In April 2021 the helicopter in which Yusuff Ali, his wife and three others (including the pilots), were travelling, crash landed in a swamp near Panangad (in Kochi). Ali and his wife were uninjured and were taken to a nearby hospital for first aid. The private helicopter owned by Ali had suffered a technical glitch due to adverse weather.

==Recognition and awards==
- 2004 – "Commander" title & St.
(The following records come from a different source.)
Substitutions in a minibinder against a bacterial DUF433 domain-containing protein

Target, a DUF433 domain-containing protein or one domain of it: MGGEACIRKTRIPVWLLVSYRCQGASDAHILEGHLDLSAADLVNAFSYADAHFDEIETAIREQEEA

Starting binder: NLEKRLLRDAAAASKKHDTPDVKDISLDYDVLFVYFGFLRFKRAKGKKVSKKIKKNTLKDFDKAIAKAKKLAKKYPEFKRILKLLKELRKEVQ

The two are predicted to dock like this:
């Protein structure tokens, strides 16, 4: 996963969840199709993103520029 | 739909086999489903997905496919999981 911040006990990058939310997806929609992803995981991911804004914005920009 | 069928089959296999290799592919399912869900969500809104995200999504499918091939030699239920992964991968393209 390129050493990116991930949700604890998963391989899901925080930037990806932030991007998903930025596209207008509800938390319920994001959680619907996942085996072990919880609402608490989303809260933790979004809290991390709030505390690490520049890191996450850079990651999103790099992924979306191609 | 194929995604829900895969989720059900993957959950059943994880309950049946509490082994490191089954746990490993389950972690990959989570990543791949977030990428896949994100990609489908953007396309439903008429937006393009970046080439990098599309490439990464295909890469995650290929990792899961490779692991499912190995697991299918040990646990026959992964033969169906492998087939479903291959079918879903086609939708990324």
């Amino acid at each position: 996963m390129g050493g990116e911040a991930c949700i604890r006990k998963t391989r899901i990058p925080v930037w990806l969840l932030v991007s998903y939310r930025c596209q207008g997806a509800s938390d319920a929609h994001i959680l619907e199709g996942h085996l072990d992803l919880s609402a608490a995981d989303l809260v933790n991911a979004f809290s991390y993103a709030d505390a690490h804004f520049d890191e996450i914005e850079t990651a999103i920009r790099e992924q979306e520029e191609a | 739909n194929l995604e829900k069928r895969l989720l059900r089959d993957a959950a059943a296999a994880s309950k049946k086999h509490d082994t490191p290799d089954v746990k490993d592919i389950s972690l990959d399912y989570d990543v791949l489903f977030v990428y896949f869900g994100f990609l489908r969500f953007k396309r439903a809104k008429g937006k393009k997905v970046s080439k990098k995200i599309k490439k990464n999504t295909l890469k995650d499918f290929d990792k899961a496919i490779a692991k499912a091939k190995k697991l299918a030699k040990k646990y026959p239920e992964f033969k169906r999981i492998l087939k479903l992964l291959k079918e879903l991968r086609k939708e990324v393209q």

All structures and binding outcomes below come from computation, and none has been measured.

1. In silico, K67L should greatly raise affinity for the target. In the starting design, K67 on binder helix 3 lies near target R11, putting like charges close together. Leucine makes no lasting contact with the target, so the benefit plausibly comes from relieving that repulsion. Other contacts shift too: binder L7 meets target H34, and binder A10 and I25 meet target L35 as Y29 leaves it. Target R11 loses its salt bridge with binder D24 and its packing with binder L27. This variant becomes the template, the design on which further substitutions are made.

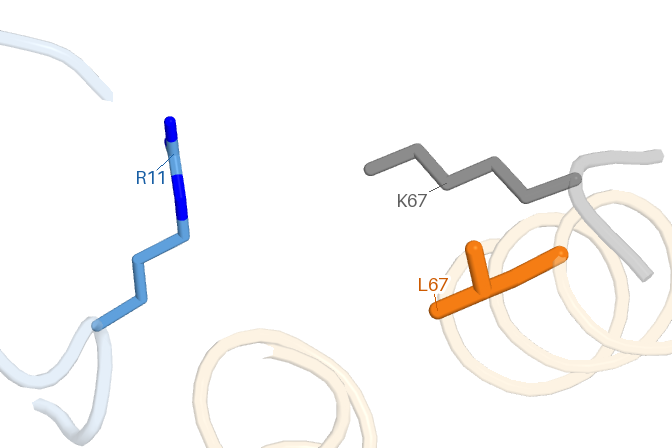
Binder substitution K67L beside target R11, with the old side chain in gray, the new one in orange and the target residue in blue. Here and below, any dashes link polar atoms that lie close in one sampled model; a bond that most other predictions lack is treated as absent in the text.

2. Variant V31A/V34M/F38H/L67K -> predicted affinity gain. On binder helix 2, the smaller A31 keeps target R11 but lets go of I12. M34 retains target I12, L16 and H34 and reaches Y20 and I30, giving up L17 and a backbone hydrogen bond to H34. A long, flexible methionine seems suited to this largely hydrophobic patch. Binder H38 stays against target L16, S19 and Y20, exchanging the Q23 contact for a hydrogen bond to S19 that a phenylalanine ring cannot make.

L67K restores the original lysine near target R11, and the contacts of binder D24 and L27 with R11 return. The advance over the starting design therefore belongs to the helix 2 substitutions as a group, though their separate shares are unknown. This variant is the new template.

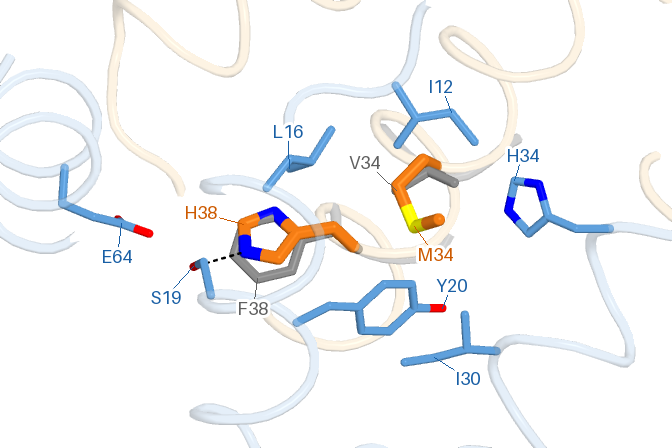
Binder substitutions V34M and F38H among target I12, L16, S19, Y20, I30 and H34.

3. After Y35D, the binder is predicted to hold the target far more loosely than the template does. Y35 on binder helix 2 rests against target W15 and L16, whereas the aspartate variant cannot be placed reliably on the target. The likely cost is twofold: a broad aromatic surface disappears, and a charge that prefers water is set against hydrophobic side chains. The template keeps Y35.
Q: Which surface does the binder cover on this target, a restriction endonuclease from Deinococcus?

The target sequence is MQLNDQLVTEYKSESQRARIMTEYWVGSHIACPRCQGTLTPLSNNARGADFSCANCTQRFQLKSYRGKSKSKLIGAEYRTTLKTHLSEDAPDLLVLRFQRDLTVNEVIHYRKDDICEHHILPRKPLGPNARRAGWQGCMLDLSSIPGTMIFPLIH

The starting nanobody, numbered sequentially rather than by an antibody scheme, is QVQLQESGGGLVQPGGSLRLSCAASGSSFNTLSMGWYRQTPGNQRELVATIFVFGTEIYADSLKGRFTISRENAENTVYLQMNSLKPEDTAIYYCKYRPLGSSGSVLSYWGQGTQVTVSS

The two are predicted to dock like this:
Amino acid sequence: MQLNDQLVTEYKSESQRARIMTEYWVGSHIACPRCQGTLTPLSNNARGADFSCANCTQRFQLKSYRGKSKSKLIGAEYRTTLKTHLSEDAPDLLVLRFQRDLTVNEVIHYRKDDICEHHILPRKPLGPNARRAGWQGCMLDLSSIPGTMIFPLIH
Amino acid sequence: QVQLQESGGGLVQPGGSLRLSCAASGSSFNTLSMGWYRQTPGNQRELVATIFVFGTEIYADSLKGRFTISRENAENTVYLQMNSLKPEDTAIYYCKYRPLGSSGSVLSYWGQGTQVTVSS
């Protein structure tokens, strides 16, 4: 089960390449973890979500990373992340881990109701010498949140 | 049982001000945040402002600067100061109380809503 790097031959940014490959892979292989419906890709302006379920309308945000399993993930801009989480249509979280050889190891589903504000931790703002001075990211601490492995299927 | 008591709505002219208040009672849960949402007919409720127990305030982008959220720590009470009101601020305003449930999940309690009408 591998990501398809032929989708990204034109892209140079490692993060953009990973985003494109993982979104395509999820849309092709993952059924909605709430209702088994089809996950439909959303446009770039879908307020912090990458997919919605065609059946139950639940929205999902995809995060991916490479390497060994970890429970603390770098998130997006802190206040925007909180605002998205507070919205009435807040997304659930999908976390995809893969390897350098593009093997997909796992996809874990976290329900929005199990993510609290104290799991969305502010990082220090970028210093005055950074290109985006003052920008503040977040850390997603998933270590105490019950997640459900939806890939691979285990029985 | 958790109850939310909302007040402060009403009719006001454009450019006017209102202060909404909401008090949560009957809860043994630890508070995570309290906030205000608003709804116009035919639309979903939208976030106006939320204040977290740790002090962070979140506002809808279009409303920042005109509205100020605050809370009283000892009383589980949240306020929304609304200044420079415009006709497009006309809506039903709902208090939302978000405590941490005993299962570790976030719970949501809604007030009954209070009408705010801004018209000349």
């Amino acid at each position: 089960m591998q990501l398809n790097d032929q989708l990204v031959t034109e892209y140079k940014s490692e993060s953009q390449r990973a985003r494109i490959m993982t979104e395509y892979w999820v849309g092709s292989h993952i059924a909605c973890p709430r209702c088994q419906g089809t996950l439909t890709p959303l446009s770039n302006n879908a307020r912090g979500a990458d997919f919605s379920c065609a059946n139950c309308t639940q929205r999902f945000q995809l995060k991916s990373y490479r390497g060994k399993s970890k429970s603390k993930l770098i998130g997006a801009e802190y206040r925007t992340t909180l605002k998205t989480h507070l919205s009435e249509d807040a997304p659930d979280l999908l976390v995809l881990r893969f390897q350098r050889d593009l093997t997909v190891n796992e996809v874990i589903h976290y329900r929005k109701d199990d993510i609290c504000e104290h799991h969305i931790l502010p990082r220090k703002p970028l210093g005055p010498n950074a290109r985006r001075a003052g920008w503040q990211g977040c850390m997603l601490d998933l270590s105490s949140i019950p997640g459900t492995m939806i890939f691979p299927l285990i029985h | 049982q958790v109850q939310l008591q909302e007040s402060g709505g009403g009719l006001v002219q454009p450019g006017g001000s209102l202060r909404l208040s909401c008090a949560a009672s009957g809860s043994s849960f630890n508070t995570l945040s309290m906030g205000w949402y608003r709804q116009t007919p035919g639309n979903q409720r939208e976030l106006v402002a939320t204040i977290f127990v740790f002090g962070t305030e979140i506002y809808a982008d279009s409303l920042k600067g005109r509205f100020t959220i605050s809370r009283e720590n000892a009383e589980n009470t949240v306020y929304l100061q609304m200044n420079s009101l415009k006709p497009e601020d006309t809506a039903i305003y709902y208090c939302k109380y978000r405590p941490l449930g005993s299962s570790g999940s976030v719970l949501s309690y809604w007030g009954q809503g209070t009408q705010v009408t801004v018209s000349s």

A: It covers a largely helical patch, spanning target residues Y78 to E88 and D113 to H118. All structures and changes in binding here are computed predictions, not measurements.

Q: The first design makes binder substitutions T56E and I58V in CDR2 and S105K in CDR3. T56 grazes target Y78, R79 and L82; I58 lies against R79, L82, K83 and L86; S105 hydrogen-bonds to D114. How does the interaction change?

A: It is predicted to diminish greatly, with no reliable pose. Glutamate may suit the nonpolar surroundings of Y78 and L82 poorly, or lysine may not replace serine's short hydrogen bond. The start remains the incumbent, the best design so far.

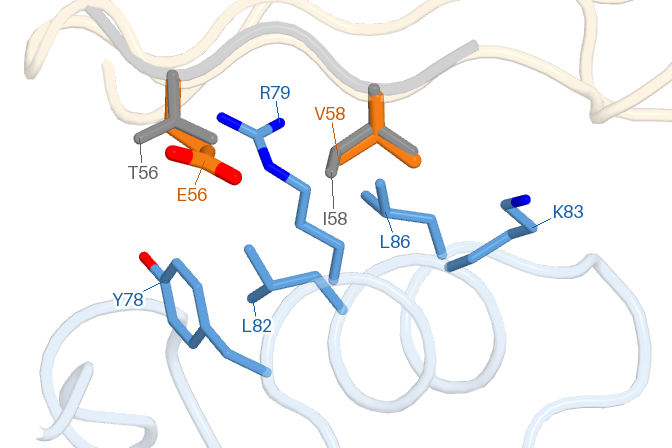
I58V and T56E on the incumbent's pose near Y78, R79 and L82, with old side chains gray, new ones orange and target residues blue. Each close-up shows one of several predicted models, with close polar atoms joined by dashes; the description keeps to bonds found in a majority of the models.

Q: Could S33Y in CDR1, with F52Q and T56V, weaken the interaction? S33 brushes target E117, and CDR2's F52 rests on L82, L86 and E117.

Ephraim Medal by the Patriarch Ignatius Zakka I Iwas of Universal Syriac Orthodox Church.
- 2005 – Pravasi Bharatiya Samman in 2005; the highest Indian government award given to non-resident Indians.
- 2008 – Padma Shri from the Government of India.
- 2010 – "Business Man of the Year 2009-10" award instituted by the Kerala State Forum of Bankers' Clubs.
- 2012 – Lifetime Achievement Award at the inaugural Indian CEO Awards held in February.
- 2012 – Swiss Ambassador's Award 2012 for outstanding efforts in promoting Swiss-UAE relations.
- 2012 – "Most Influential Asian Business Leader in the MENA region" award by Forbes Middle East.
- 2012 – "Arab Business Leader of the Year 2012" during the third edition of the Global Arab Business Meeting held in Ras Al Khaimah.
- 2014 – Honorary D.Litt. by Aligarh Muslim University.
- 2016 – Was honoured with the archbishop Mar Gregorios Award instituted by the alumni association of Mar Ivanios College, Amicos, for his contribution to the industrial sector in 2016.
- 2018 – Honorary doctorate from Middlesex University.
- 2018 – Honorary doctorate from Mahatma Gandhi University, Kerala.
- 2021 - Was honoured with Abu Dhabi's highest civilian award, Abu Dhabi Award 2021 by HH Sheikh Mohammed Bin Zayed Al Nahyan, Crown Prince of Abu Dhabi.
- 2021 - Yusuff Ali was granted a long-term residential visa by Qais bin Mohammed Al Yousaf, Oman's Minister of Commerce, Industry, and Investment Promotion (MOCIIP).
- 2022 - Yusuff Ali, chairman of Lulu Group, has become the first Bahrain golden residency visa recipient.